* **What the exercise asks**
All lines holding the word "been" should be located in the records and copied.

===== Input records

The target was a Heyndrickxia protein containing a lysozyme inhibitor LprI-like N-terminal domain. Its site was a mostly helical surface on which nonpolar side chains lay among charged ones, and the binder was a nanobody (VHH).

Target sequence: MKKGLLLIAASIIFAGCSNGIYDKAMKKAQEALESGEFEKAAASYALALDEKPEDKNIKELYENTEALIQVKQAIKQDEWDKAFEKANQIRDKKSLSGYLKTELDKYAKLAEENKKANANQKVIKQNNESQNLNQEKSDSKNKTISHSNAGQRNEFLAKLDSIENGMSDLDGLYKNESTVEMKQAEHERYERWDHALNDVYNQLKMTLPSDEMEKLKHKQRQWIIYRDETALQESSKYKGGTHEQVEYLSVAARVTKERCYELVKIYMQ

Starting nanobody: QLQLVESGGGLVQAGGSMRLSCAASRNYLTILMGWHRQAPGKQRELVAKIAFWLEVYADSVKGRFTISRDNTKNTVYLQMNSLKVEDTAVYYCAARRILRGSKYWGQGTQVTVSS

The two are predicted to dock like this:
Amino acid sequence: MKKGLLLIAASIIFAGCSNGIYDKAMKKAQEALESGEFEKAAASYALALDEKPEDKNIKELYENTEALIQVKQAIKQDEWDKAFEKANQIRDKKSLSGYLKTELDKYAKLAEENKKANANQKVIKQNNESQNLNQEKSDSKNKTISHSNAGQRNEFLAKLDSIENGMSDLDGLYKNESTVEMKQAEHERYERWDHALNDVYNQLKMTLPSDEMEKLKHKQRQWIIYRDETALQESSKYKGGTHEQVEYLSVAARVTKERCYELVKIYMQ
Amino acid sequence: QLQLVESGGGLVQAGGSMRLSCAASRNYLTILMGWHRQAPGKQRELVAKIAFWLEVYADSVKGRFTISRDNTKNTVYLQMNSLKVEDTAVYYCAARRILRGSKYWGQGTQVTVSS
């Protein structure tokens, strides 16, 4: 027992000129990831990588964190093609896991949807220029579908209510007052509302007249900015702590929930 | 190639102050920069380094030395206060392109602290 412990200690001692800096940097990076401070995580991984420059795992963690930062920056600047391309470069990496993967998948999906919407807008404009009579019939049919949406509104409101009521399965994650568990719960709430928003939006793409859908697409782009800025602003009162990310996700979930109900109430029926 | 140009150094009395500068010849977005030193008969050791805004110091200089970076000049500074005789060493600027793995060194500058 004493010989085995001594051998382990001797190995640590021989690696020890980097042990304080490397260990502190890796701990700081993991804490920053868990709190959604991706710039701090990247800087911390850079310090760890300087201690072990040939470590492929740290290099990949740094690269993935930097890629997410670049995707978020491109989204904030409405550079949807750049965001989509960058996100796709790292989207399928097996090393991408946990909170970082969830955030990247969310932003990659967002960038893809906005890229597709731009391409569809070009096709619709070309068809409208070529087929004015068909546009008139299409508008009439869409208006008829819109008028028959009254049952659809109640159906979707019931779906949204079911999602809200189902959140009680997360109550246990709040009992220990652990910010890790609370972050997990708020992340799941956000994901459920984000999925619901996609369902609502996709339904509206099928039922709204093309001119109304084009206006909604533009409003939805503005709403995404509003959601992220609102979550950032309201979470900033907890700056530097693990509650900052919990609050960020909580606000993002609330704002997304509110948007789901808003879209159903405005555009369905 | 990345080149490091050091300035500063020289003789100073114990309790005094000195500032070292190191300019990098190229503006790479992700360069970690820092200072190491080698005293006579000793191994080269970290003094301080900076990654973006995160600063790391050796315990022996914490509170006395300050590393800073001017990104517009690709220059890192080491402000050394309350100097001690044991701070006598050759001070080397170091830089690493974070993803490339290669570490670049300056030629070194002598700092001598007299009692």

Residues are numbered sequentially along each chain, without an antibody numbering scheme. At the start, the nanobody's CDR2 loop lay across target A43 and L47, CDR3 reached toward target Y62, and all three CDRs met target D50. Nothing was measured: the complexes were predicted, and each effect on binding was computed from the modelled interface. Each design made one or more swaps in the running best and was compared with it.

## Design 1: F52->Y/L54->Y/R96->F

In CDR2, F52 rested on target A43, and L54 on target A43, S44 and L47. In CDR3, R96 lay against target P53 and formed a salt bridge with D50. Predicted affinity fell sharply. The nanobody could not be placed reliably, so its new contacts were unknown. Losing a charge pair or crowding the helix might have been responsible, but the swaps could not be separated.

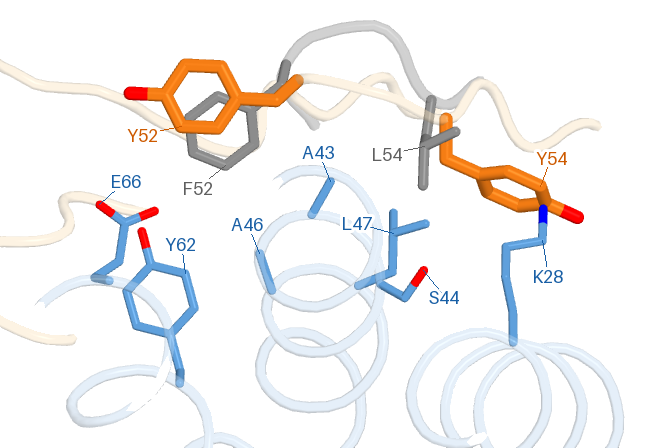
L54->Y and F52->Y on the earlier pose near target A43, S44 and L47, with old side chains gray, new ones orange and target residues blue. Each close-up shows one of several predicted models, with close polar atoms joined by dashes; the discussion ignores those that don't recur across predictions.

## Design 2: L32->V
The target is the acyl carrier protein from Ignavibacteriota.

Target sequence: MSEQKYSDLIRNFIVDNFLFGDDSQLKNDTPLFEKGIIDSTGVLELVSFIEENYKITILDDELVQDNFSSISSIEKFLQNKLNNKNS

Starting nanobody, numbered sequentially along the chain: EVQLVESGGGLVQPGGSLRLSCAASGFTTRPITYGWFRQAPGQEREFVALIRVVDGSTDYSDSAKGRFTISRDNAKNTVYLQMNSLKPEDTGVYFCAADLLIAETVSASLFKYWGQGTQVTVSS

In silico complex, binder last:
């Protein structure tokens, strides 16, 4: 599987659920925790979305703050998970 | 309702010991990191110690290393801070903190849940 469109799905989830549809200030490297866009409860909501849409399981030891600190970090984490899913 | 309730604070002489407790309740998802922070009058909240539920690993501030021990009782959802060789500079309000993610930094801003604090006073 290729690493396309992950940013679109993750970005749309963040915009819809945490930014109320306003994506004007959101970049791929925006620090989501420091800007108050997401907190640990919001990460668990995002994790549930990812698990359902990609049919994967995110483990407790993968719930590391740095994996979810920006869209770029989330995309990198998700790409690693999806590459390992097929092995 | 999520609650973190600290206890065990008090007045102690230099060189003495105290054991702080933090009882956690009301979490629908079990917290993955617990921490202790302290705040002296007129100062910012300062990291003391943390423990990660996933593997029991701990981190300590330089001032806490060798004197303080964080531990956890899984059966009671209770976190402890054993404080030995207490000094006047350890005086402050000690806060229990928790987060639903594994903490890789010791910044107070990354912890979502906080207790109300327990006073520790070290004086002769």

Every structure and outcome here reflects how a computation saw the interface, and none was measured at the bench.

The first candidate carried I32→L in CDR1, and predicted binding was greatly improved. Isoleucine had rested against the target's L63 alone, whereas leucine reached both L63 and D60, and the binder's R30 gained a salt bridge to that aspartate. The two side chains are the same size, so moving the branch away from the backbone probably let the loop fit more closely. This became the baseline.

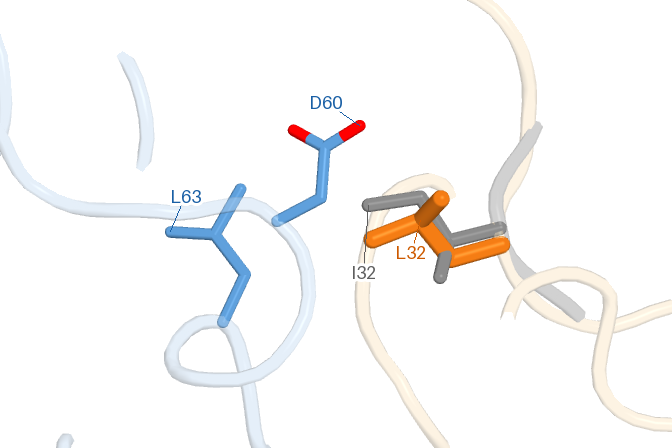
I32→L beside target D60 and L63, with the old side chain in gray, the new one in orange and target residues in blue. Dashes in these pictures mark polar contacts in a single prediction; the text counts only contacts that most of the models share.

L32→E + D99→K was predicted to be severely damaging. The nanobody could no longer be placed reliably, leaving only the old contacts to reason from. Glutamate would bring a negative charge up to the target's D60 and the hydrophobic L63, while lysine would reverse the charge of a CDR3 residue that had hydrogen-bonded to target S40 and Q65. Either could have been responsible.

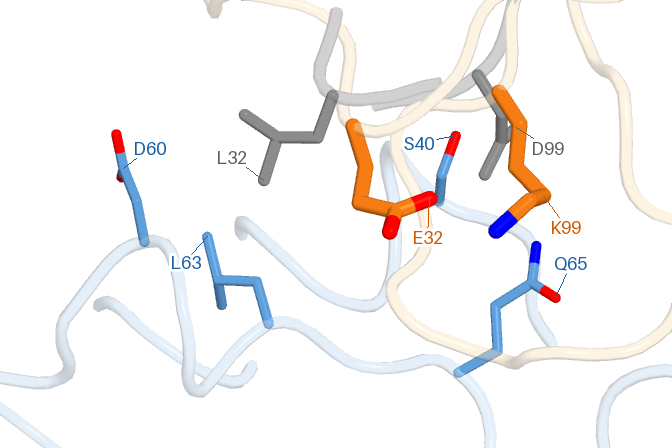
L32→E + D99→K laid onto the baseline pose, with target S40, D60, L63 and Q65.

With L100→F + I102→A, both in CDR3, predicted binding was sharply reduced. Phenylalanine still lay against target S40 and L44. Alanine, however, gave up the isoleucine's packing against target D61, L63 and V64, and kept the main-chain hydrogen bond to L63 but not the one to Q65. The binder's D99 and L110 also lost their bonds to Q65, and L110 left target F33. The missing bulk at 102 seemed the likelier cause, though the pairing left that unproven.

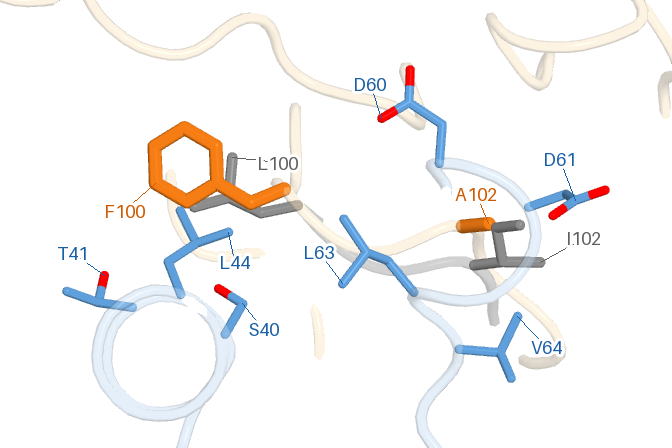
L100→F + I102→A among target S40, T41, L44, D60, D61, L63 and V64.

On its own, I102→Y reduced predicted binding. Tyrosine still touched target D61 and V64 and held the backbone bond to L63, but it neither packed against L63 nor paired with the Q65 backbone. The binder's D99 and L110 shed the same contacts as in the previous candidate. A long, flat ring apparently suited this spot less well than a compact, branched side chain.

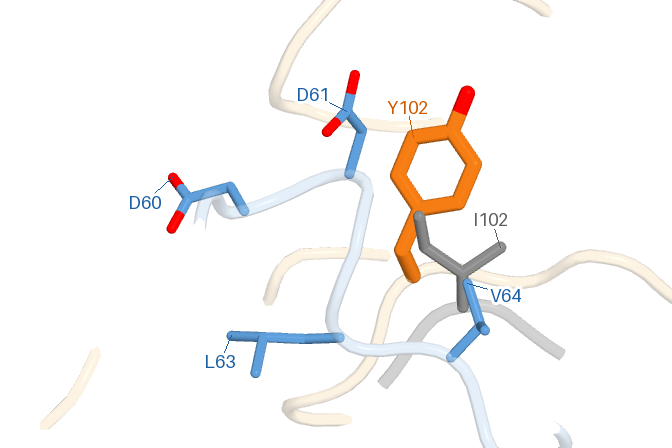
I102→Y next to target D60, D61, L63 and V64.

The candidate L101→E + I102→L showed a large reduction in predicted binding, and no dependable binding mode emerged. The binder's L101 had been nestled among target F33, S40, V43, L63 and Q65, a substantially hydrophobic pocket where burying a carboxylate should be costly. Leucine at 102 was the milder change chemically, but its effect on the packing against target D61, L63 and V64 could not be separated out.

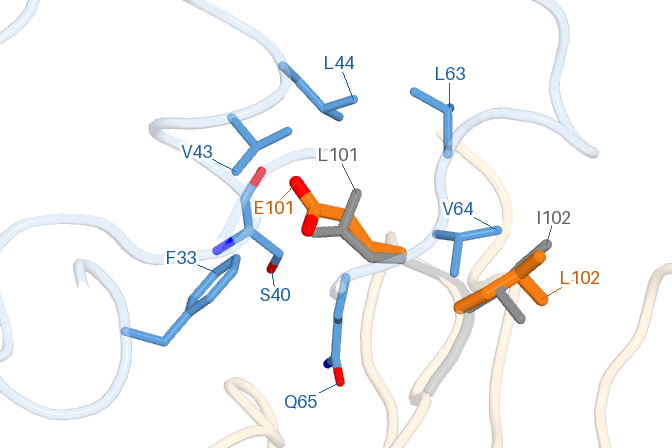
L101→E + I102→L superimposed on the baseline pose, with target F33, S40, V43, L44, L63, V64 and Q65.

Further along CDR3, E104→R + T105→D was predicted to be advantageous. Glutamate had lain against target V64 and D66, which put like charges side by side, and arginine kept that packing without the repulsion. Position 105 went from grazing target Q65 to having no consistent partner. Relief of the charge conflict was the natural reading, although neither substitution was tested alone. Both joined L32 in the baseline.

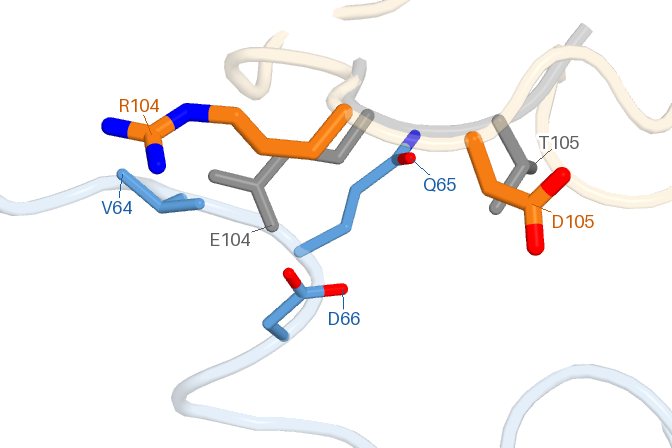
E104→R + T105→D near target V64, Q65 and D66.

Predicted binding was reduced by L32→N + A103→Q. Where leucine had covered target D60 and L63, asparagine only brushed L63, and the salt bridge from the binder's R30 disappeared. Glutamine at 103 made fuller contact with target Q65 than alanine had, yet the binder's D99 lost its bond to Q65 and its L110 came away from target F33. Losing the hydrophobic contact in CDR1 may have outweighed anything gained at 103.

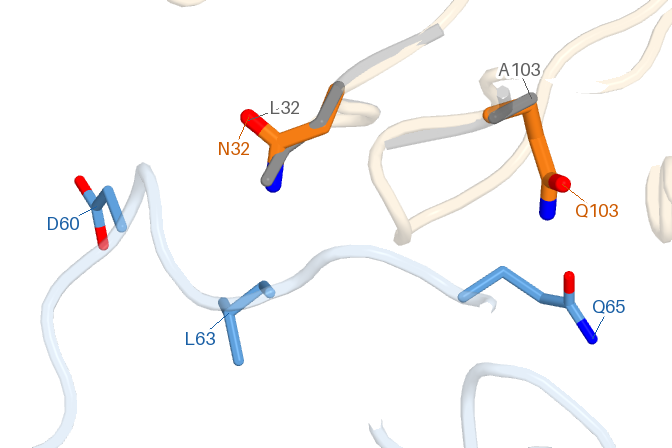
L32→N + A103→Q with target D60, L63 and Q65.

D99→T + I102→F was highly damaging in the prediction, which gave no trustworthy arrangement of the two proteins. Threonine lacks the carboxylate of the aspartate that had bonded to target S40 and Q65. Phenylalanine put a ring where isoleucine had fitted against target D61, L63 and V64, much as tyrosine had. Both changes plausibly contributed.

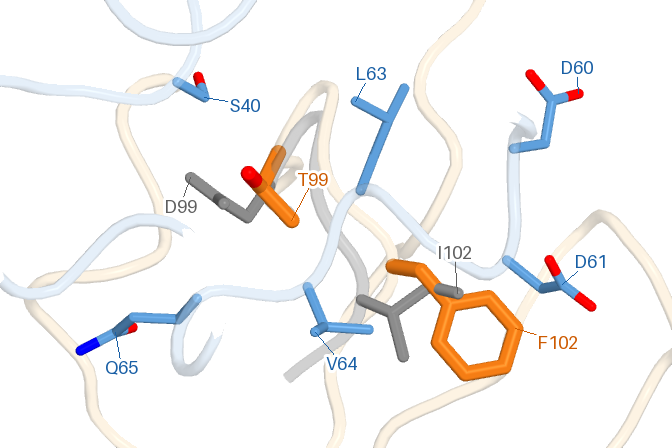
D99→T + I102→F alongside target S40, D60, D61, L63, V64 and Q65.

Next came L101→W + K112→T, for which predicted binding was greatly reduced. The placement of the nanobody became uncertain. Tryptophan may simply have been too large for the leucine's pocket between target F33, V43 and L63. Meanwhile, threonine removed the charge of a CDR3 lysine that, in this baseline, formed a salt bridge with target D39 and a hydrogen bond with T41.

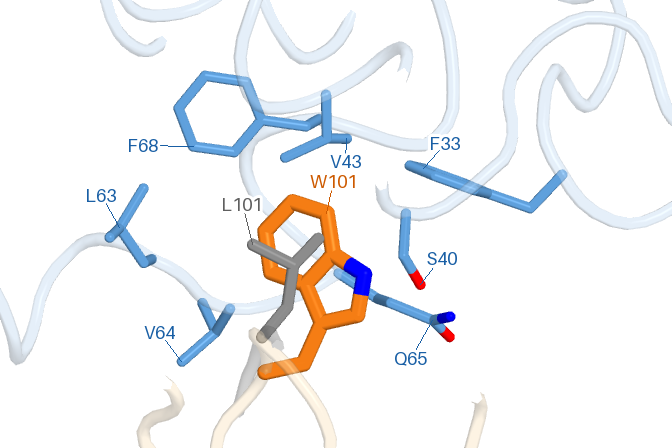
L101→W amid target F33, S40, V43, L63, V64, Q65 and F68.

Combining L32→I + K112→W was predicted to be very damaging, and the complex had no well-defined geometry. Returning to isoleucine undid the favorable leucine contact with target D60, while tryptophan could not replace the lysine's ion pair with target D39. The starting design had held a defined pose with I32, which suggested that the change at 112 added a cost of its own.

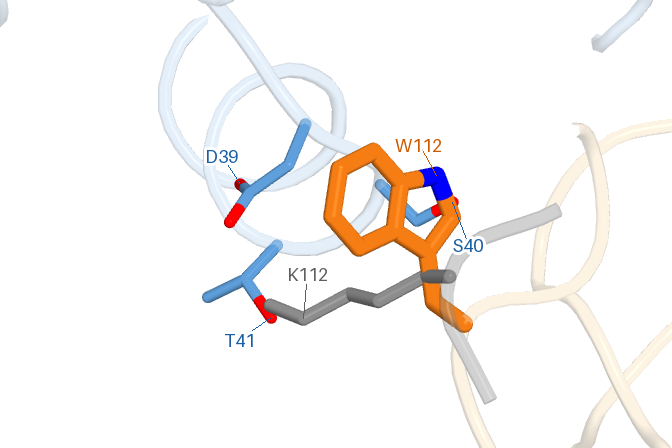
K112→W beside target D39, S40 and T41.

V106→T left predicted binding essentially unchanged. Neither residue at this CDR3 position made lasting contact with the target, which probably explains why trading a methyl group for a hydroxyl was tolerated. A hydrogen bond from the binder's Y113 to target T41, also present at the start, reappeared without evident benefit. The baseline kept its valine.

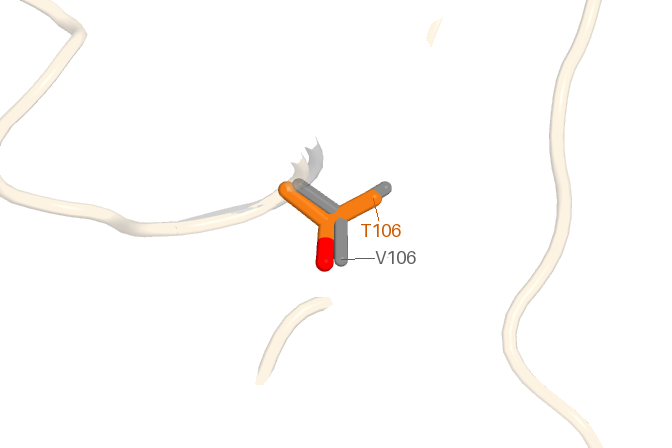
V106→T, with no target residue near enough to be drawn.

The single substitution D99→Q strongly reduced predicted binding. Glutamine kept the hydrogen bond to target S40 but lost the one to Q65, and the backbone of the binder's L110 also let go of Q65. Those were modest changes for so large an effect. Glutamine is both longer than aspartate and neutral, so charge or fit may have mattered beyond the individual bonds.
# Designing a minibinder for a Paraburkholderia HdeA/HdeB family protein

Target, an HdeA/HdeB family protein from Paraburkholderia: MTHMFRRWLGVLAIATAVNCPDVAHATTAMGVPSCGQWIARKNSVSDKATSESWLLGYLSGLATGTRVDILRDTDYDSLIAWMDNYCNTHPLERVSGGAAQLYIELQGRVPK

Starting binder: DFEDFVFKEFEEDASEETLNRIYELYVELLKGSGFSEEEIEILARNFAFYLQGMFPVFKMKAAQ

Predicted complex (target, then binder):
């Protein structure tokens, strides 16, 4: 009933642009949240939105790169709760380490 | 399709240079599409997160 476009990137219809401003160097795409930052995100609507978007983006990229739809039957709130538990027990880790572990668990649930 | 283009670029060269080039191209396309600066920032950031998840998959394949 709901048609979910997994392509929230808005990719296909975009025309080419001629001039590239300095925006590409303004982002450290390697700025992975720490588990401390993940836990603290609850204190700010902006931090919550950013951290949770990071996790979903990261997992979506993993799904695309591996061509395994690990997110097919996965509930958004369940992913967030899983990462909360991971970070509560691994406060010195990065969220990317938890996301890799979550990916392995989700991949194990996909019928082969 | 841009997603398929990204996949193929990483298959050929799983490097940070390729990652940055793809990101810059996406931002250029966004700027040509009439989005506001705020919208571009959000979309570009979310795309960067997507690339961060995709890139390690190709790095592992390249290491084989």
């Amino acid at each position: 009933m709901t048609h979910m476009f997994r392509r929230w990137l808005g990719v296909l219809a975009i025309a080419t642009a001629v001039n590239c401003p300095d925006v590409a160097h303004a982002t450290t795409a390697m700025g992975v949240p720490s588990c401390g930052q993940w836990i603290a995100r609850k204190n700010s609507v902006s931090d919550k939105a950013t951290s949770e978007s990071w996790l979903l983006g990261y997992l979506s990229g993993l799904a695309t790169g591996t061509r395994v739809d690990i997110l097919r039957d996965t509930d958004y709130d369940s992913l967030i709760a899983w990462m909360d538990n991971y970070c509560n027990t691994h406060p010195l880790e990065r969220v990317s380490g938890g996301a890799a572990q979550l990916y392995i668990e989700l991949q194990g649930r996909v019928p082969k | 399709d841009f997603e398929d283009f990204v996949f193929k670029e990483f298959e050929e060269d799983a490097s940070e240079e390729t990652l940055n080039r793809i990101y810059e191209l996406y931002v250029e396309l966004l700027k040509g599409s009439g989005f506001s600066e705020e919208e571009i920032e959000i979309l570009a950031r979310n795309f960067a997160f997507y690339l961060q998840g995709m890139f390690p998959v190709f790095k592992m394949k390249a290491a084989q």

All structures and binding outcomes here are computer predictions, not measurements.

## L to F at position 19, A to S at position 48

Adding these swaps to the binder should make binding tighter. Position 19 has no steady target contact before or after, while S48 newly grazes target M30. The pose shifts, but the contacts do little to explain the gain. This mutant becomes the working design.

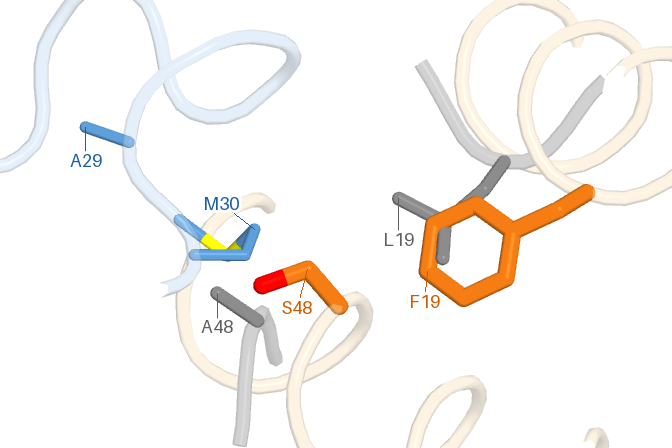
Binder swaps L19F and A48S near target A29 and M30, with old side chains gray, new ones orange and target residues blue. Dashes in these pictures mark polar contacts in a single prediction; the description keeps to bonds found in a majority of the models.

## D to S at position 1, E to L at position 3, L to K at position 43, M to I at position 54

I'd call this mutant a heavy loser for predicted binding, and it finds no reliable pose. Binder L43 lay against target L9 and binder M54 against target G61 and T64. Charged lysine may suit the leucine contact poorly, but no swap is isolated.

==========

* **Solution for this task**
In CDR2, F52 rested on target A43, and L54 on target A43, S44 and L47. In CDR3, R96 lay against target P53 and formed a salt bridge with D50. Predicted affinity fell sharply. The nanobody could not be placed reliably, so its new contacts were unknown. Losing a charge pair or crowding the helix might have been responsible, but the swaps could not be separated.
L32→E + D99→K was predicted to be severely damaging. The nanobody could no longer be placed reliably, leaving only the old contacts to reason from. Glutamate would bring a negative charge up to the target's D60 and the hydrophobic L63, while lysine would reverse the charge of a CDR3 residue that had hydrogen-bonded to target S40 and Q65. Either could have been responsible.
The candidate L101→E + I102→L showed a large reduction in predicted binding, and no dependable binding mode emerged. The binder's L101 had been nestled among target F33, S40, V43, L63 and Q65, a substantially hydrophobic pocket where burying a carboxylate should be costly. Leucine at 102 was the milder change chemically, but its effect on the packing against target D61, L63 and V64 could not be separated out.
Next came L101→W + K112→T, for which predicted binding was greatly reduced. The placement of the nanobody became uncertain. Tryptophan may simply have been too large for the leucine's pocket between target F33, V43 and L63. Meanwhile, threonine removed the charge of a CDR3 lysine that, in this baseline, formed a salt bridge with target D39 and a hydrogen bond with T41.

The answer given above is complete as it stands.